Introduction
It wasn’t so long ago we sang the praises of unsung heroes, our frontline and essential workers, as they fought a battle against an unseen enemy. That enemy has already killed more Americans than both World Wars combined, plus the Korean and Vietnam conflicts, and the Iranian and Afghan wars.
Their heroic work—who dares deny it?—was stemming the tide in ICUs, hospitals, and care homes where so many paid a price when the enemy broke through to our households, groceries, restaurants, businesses, and places of worship. The death toll slowed, thankfully. But cases are on the rise again, and we are well on our way to adding the number of casualties in our country’s most tragic conflict, our Civil War, to the total of those killed by COVID-19.
The bells are tolling, again.
Here at the North Carolina Medical Journal, we listened hard to the many contributors to this issue and their many descriptions of frontline and essential work.
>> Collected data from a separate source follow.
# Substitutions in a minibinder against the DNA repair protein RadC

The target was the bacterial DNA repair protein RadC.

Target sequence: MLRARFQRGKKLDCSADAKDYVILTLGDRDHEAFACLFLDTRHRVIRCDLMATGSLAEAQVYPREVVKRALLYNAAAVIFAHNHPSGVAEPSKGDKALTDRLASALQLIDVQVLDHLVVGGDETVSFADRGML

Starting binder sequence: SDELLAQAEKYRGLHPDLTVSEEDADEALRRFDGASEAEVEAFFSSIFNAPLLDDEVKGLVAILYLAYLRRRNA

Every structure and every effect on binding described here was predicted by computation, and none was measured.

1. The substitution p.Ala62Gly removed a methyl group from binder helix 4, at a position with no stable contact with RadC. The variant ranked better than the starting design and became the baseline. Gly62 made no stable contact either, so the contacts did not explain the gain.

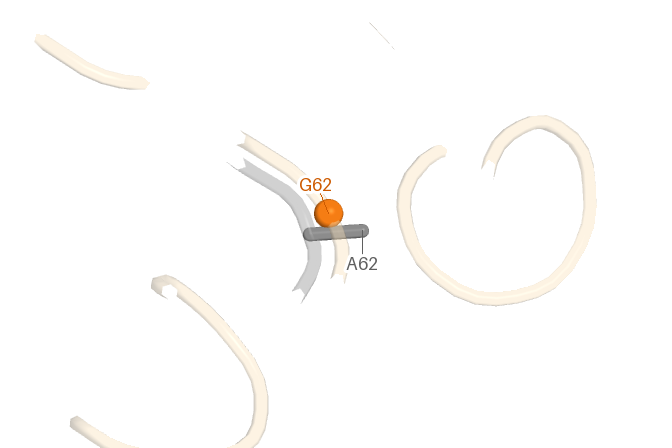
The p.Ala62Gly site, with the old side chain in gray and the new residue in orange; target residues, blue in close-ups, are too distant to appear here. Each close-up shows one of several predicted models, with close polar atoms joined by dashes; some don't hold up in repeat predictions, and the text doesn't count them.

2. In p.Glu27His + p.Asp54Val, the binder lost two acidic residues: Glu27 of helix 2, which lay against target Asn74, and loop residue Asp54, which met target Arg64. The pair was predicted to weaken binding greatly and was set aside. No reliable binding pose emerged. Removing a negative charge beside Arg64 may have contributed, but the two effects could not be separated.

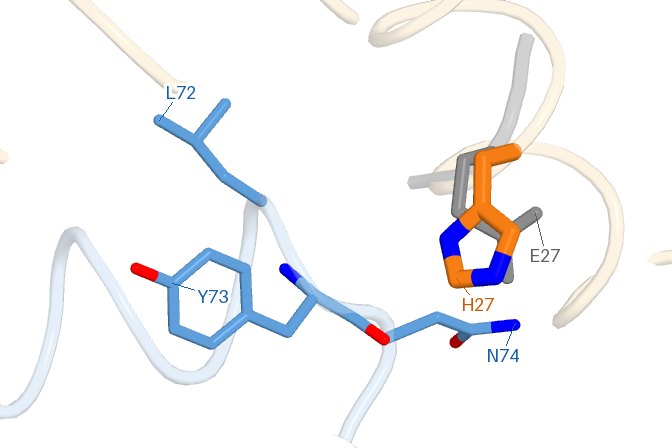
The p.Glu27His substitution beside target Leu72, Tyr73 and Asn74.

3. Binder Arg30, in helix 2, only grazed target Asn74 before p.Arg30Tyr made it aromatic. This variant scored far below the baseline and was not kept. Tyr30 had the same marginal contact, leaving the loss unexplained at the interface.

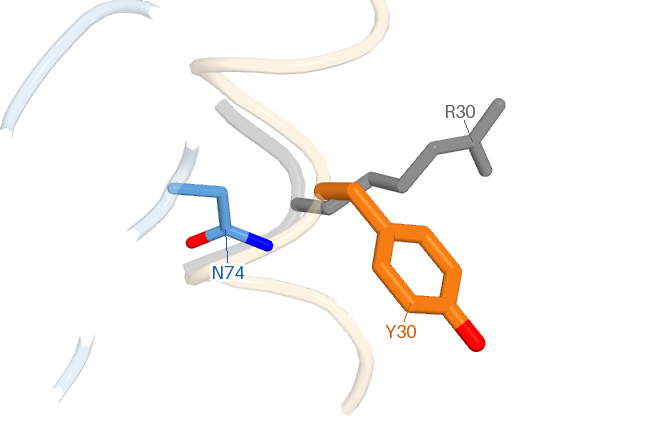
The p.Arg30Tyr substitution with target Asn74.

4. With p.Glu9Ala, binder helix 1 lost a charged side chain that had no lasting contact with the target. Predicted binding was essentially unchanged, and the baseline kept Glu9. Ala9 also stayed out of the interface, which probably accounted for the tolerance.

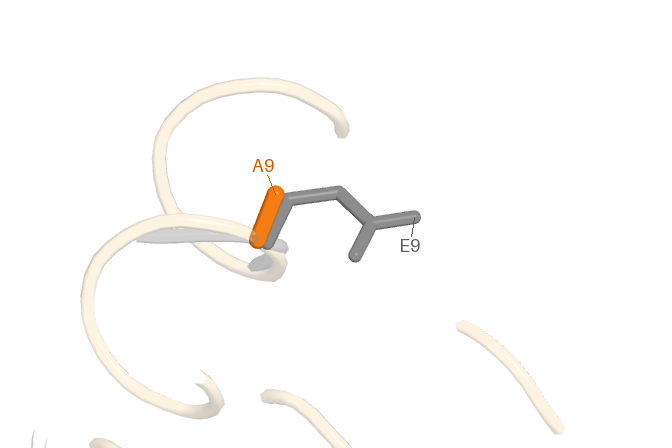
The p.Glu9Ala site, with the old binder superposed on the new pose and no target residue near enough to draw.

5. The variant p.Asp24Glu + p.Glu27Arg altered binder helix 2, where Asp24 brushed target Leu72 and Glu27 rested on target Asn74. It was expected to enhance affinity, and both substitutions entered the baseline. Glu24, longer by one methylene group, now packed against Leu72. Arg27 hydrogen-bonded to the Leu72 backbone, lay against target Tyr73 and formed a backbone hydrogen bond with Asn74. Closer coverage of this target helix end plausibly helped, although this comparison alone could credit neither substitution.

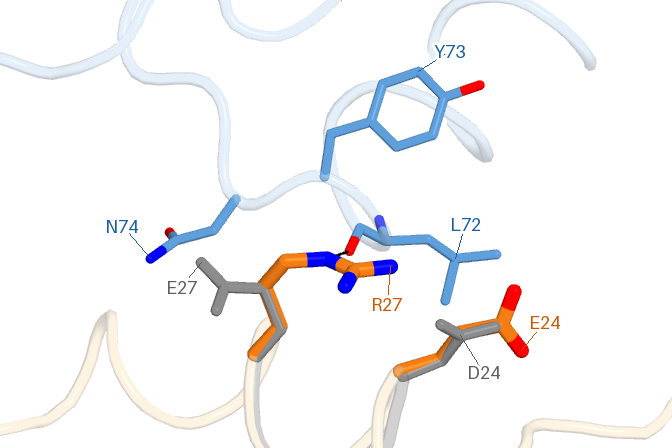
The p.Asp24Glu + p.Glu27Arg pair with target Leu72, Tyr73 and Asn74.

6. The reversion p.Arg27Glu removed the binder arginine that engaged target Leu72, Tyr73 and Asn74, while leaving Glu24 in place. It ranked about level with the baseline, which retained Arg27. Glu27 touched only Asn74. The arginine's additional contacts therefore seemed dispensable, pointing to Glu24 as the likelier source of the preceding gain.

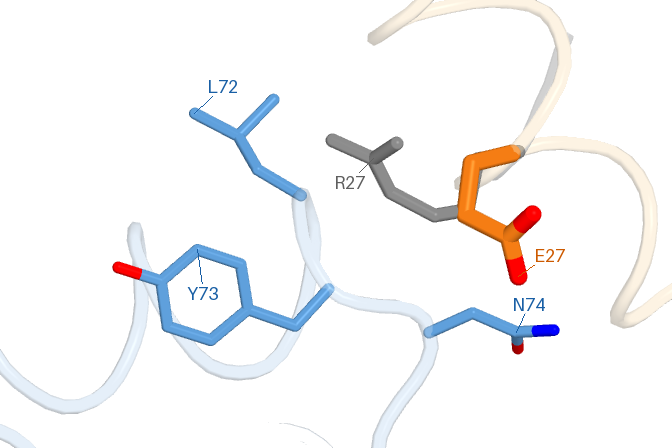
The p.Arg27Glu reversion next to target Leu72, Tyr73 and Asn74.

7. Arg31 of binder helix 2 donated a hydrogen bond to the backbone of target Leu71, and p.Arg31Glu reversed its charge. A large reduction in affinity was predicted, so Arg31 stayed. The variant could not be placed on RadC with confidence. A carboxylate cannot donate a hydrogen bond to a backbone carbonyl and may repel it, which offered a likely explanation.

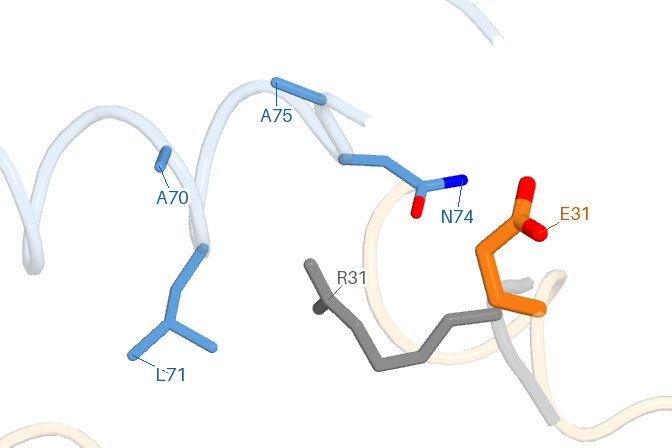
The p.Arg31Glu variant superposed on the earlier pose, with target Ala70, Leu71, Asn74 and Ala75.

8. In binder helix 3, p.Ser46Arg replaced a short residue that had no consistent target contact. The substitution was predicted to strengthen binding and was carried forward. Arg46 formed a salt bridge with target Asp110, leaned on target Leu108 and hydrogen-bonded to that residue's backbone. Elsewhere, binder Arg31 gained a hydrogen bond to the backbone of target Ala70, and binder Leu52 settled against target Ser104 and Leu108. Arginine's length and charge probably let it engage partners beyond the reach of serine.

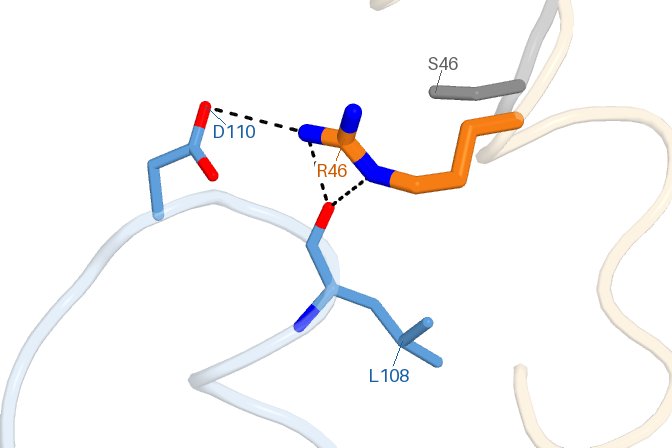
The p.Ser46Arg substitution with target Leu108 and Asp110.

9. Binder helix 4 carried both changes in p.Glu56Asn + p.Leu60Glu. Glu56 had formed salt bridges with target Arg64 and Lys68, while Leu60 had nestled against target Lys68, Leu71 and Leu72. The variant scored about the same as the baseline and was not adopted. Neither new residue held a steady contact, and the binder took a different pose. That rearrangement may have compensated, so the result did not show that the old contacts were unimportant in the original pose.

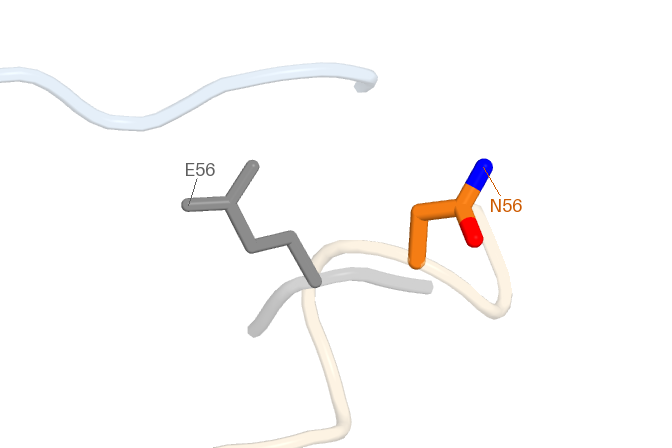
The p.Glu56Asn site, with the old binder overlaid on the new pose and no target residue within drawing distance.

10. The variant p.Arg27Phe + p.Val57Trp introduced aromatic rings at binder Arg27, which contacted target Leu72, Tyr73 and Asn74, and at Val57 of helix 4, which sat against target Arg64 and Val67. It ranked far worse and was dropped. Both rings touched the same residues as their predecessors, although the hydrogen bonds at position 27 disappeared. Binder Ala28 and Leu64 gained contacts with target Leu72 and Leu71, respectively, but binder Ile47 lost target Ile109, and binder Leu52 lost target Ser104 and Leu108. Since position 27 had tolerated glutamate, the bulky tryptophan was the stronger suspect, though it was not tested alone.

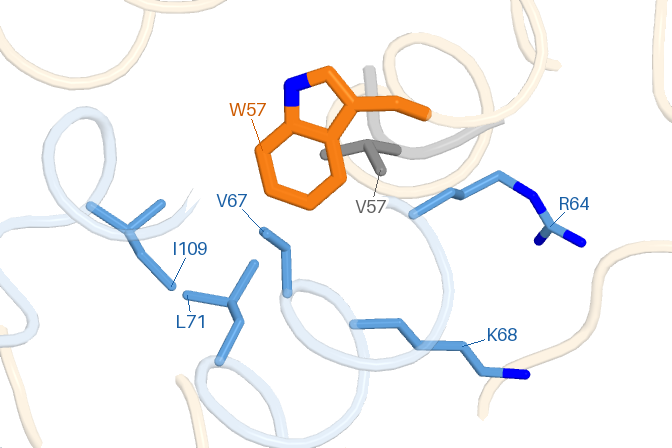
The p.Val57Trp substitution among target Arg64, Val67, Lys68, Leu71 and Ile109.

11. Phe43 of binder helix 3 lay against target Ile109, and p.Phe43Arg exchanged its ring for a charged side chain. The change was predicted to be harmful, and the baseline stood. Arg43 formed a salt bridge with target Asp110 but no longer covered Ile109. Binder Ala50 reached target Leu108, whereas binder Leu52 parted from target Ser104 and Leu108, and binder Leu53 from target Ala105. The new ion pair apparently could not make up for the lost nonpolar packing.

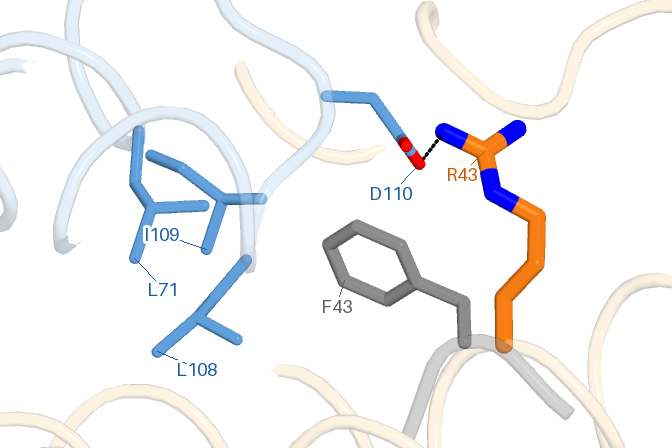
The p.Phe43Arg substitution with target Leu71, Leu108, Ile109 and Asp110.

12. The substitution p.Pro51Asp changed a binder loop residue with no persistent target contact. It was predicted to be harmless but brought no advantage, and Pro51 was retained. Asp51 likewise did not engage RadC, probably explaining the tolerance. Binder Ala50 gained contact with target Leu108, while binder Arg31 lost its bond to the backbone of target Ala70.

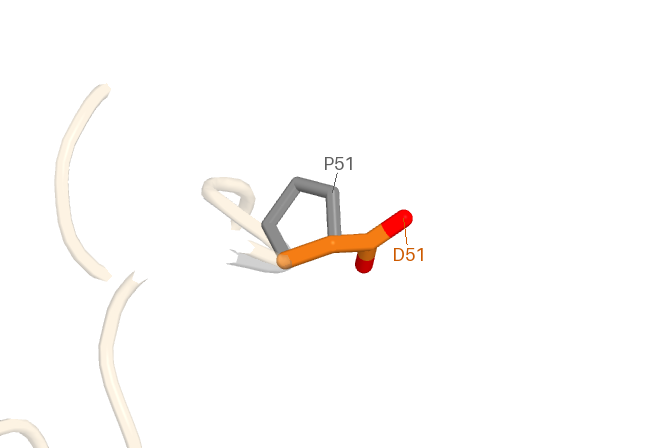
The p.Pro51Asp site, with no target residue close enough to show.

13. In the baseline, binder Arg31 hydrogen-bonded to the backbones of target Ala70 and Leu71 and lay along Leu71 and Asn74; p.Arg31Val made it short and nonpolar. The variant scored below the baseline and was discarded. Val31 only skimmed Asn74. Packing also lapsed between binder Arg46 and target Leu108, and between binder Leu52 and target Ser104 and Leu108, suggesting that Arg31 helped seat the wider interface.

They described a diverse, dedicated, exhausted, and imperiled workforce that grew wider and wider and more and more encompassing as the front line shifted from health care institutions to neighborhoods and living rooms.
In the American lexicon, the language was very clearly less, “When in the Course of human events, it becomes necessary for one people to dissolve the political bands,” and so much more, “We the People of the United States, in Order to form a more perfect Union, establish Justice, insure domestic Tranquility, provide for the common defense, promote the General Welfare…” (all caps from the originals).
This issue celebrates our frontline and essential workers who, at great risk to themselves and their families and the people they love, dared to bring Order to chaos; to strive for Unity in strife, Justice in the face of disparity, and Tranquility amidst hate; use clinical science to Defend against disease; and to promote the general Welfare (caps mine).
We owe them much.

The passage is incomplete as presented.